Problem description:
Where the data below has the string "MIAANYSEFRAGLKKYLDHVEEDNETLVIKRKSGKGTVLISLEEYNSIMETLHLLNSRKNADRLYESIEQMKSGKTHKPNPEQLK", return the whole line.

Data shown:
*-*-*
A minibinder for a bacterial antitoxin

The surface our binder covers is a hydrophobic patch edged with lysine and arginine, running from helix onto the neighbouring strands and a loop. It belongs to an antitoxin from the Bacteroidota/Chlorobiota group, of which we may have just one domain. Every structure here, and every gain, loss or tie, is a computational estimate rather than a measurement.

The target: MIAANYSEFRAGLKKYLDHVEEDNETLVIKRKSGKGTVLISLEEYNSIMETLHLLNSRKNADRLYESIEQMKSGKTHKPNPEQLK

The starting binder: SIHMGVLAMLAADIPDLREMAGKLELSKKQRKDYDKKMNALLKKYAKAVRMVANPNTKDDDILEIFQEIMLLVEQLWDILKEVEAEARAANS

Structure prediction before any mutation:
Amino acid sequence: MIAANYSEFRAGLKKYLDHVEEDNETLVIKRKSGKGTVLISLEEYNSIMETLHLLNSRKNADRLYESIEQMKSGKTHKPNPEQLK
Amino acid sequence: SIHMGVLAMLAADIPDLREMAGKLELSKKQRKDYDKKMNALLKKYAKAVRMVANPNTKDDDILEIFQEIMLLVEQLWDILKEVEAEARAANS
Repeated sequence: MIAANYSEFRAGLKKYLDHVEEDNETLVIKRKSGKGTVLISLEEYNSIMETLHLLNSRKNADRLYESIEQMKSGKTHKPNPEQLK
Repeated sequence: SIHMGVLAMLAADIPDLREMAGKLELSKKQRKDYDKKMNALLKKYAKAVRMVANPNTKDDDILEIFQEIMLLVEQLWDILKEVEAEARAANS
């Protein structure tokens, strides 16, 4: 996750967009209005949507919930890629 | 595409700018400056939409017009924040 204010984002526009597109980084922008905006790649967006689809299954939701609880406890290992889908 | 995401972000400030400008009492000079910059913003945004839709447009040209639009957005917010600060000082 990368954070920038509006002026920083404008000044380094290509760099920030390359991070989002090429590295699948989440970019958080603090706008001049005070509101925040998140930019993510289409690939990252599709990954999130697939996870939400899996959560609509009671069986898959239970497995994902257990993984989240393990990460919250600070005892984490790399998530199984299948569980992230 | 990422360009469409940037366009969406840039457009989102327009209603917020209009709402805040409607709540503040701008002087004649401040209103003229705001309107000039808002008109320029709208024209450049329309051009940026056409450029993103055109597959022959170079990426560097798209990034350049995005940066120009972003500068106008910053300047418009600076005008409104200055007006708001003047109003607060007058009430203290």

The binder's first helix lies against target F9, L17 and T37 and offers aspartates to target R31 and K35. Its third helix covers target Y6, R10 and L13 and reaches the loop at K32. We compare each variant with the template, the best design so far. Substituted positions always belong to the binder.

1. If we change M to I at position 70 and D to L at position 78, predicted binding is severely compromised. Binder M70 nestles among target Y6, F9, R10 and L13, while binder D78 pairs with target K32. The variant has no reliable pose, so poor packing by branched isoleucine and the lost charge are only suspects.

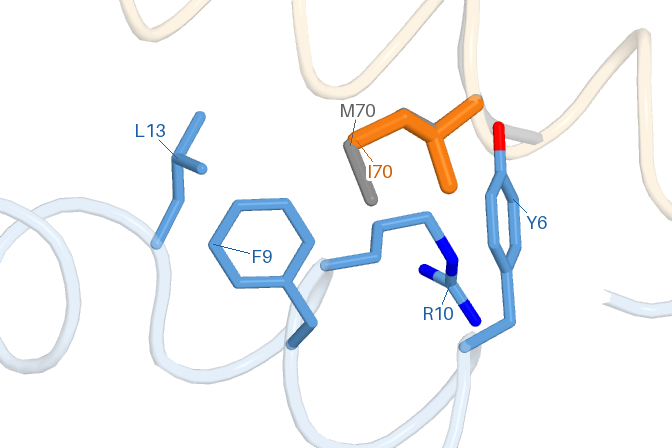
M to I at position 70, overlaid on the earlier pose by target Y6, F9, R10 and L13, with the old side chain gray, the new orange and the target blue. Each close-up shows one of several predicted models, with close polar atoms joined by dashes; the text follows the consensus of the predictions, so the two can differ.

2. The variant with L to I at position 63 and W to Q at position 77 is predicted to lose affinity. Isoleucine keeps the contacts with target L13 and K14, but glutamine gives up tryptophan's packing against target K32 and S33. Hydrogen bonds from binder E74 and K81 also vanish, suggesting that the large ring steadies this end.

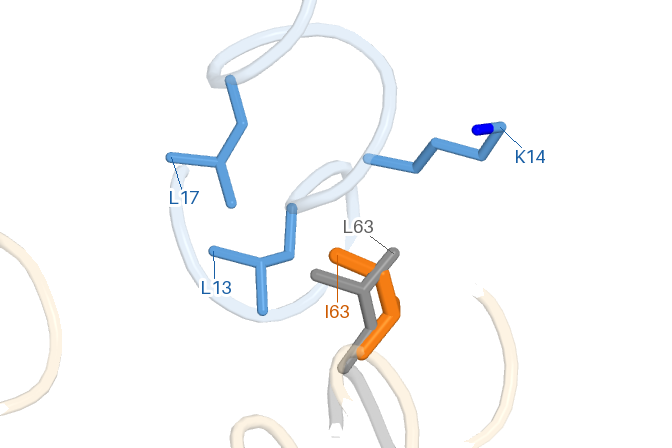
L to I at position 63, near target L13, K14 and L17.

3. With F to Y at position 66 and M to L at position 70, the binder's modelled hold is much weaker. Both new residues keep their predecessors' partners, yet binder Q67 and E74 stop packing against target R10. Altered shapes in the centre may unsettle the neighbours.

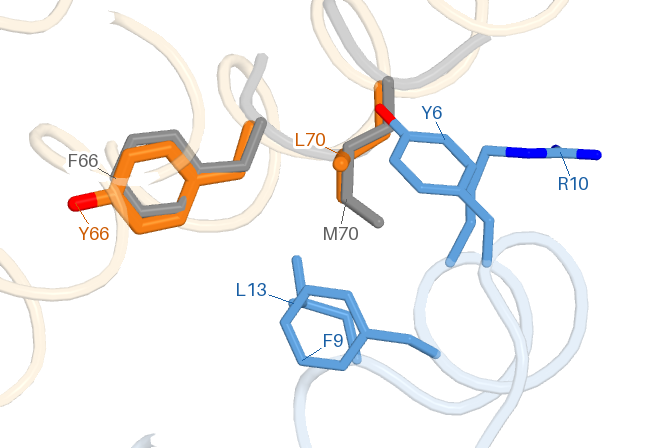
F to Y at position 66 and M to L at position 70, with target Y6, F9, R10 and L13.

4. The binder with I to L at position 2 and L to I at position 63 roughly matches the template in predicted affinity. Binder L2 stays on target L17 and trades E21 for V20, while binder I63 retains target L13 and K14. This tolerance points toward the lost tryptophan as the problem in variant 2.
*-*-*
Answer section:
The target: MIAANYSEFRAGLKKYLDHVEEDNETLVIKRKSGKGTVLISLEEYNSIMETLHLLNSRKNADRLYESIEQMKSGKTHKPNPEQLK
Amino acid sequence: MIAANYSEFRAGLKKYLDHVEEDNETLVIKRKSGKGTVLISLEEYNSIMETLHLLNSRKNADRLYESIEQMKSGKTHKPNPEQLK
Repeated sequence: MIAANYSEFRAGLKKYLDHVEEDNETLVIKRKSGKGTVLISLEEYNSIMETLHLLNSRKNADRLYESIEQMKSGKTHKPNPEQLK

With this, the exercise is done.